A °6 Km l'ammiraglia affiancava Pantani e il direttore sportivo Martinelli lo incoraggiava: «Riprova». Il folletto lo guardava risentito, quasi dicesse «non ho mica le ali». La strada vibrava di grida e sussurri. Mamma Tonina, appostata sull'ultima curva, gemeva: «Non ce la fa» e si stringeva ai nipotini, Denis e Serena. Papà Ferdinando la teneva a bada con un rantolo: «Non è ancora finita». «Temo che Tonkov abbia ormai partita vinta», sussurrava Gimondi, mentre i due cavalieri colorati passavano a 3 chilometri dal traguardo. Nell'ammiraglia, ridotta ormai a tomba semovente, Martinelli aveva un pensiero disperato: «+ impossibile che non si stacchi». Pantani sembrava l'eroe coraggioso e fragile, esposto alla sconfitta. Il tifo lo nutriva di applausi.

La maschera di Tonkov era ormai una sfinge immensa, quando affrontava un tornante verso sinistra a °2,8 km. Lì Pantani partiva di nuovo per l'ultimo assalto. Più tardi dirà: «Quando scattavo, mettevo sempre la testa giù e lo guardavo da sotto l'ascella, ma lui sempre mi tornava sotto. Lì, invece, ho visto che non c'era più e sono andato via».

La gente vedeva un ciclista che decollava. Il telaio era un manico di scopa, su cui Pantani volava a scrivere la sua favola. E gli spettatori erano posseduti da una visione. Il cosacco invincibile era laggiù, in fondo alla strada. Duellava ancora con furore magnifico. Ma, davanti a lui, imprendibile, il folletto volava. L'urlo di papà lo inseguiva, senza raggiungerlo: «Marco, vai che sei un mostro!». La strada esplodeva, l'asfalto era un torrente di lava. Anche occhi antichi scoprivano la gemma di qualche lacrima. La gente si abbracciava, mentre il cavaliere rosa attraversava il traguardo. E scopriva, sulla montagna, il paradiso della felicità.

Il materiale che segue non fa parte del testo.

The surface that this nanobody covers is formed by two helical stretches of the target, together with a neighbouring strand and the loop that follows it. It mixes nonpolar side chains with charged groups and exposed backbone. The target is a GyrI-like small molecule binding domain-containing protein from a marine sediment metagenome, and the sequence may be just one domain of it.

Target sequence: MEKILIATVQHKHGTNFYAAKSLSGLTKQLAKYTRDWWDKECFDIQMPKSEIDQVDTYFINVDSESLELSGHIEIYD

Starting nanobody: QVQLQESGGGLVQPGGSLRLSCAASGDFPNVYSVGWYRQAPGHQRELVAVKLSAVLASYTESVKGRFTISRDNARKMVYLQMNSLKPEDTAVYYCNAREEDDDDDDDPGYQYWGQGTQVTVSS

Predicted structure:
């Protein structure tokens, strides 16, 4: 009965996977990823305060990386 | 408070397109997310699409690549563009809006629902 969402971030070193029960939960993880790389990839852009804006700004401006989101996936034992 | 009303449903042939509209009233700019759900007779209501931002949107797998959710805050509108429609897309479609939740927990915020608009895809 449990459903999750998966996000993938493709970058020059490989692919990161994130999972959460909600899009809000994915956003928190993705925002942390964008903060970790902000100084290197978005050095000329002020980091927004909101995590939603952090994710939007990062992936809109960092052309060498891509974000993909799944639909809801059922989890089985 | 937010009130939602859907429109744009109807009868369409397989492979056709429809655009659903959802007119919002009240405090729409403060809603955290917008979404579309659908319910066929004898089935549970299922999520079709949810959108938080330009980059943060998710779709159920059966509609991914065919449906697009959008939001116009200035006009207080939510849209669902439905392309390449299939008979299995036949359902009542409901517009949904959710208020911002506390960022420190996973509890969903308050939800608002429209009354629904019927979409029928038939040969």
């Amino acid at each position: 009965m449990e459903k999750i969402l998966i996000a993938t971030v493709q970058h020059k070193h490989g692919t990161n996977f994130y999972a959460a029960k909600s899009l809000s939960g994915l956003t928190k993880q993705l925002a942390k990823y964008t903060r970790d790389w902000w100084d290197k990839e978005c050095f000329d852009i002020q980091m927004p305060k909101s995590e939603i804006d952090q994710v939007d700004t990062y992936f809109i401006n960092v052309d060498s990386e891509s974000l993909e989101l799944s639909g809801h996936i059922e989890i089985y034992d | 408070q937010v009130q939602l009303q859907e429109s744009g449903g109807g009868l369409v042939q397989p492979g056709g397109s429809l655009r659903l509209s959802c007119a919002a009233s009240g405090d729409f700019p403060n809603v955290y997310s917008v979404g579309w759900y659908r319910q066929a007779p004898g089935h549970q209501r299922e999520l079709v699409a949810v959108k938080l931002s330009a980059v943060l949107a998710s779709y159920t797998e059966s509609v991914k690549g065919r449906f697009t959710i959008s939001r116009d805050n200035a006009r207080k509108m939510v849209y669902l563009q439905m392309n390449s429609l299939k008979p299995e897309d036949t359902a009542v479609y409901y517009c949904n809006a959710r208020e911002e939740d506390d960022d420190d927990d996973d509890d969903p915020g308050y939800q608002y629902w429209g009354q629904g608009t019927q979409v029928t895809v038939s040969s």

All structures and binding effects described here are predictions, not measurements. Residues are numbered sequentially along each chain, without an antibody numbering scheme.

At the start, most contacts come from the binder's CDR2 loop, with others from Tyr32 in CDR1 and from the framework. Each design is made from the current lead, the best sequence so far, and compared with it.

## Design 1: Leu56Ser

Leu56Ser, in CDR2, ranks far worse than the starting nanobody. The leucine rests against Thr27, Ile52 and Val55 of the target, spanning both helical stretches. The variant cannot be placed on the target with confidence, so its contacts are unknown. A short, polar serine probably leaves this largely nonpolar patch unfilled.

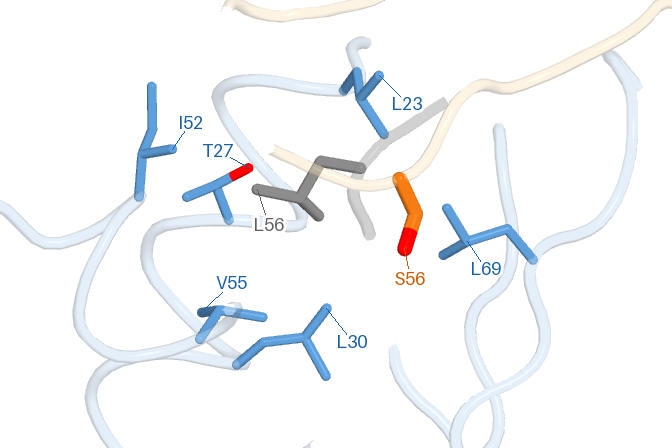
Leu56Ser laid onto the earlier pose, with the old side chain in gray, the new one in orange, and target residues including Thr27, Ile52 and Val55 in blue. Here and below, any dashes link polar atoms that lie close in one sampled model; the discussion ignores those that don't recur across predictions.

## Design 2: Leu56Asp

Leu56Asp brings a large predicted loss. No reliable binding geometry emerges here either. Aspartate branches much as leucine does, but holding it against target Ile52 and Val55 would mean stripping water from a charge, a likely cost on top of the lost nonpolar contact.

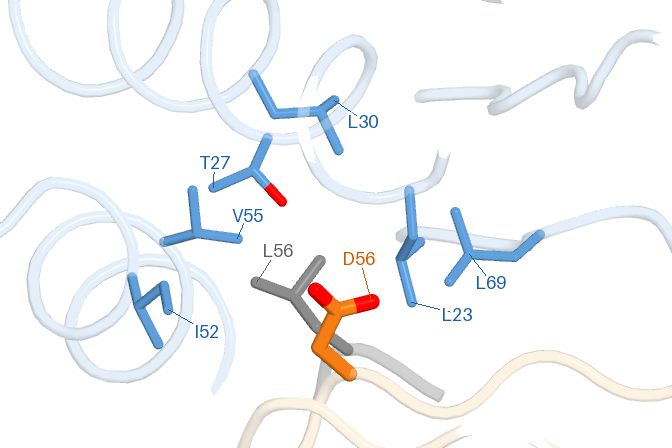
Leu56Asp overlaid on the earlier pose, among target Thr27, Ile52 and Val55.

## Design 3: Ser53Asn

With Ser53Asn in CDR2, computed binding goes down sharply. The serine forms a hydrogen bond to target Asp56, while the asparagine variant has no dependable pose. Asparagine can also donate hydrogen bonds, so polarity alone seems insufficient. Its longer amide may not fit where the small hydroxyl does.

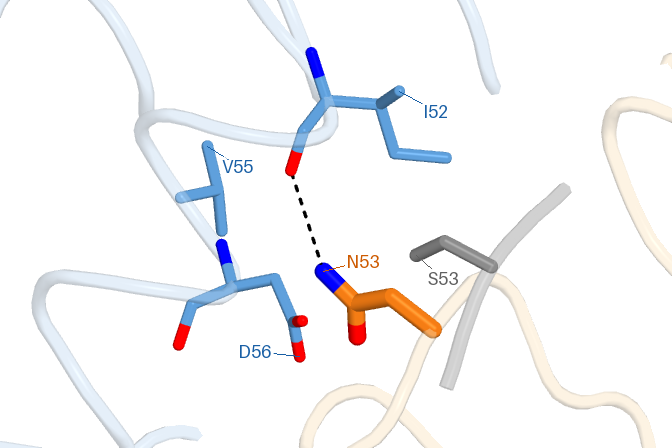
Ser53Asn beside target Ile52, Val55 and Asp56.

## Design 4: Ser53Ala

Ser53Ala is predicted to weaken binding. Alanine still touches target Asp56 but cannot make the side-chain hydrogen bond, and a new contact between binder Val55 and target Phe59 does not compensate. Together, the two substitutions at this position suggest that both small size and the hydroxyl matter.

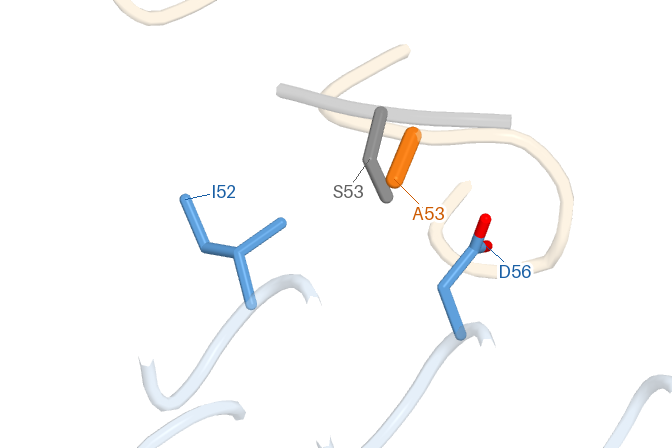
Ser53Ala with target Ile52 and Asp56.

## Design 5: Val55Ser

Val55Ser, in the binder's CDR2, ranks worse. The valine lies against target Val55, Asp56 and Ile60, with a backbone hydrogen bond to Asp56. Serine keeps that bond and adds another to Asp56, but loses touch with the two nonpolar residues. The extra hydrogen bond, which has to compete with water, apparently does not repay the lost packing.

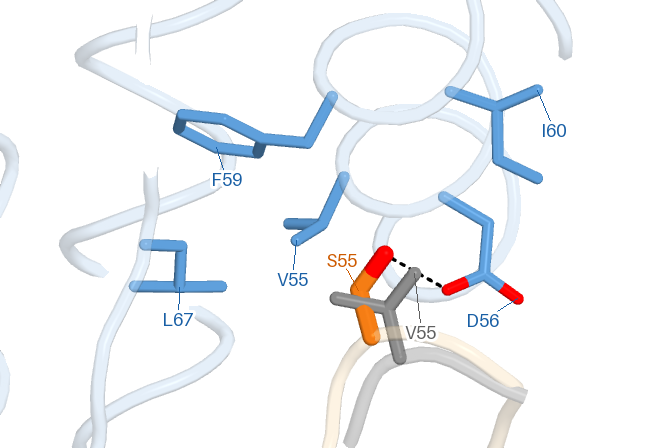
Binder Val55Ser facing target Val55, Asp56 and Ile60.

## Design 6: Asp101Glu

«Zio è bravo. Vince sempre», diceva Serena, 8 anni, con una punta d'orgoglio. «Non avevo dubbi», sbottava papà, mentre Pavel Tonkov, guerreggiando fieramente, battuto, ma non vinto, attraversava il traguardo. Solo in quel momento, guardandolo, ci siamo ricordati di una frase di Platone: «Gli occhi gettano luce». La maschera di pietra non c'era più.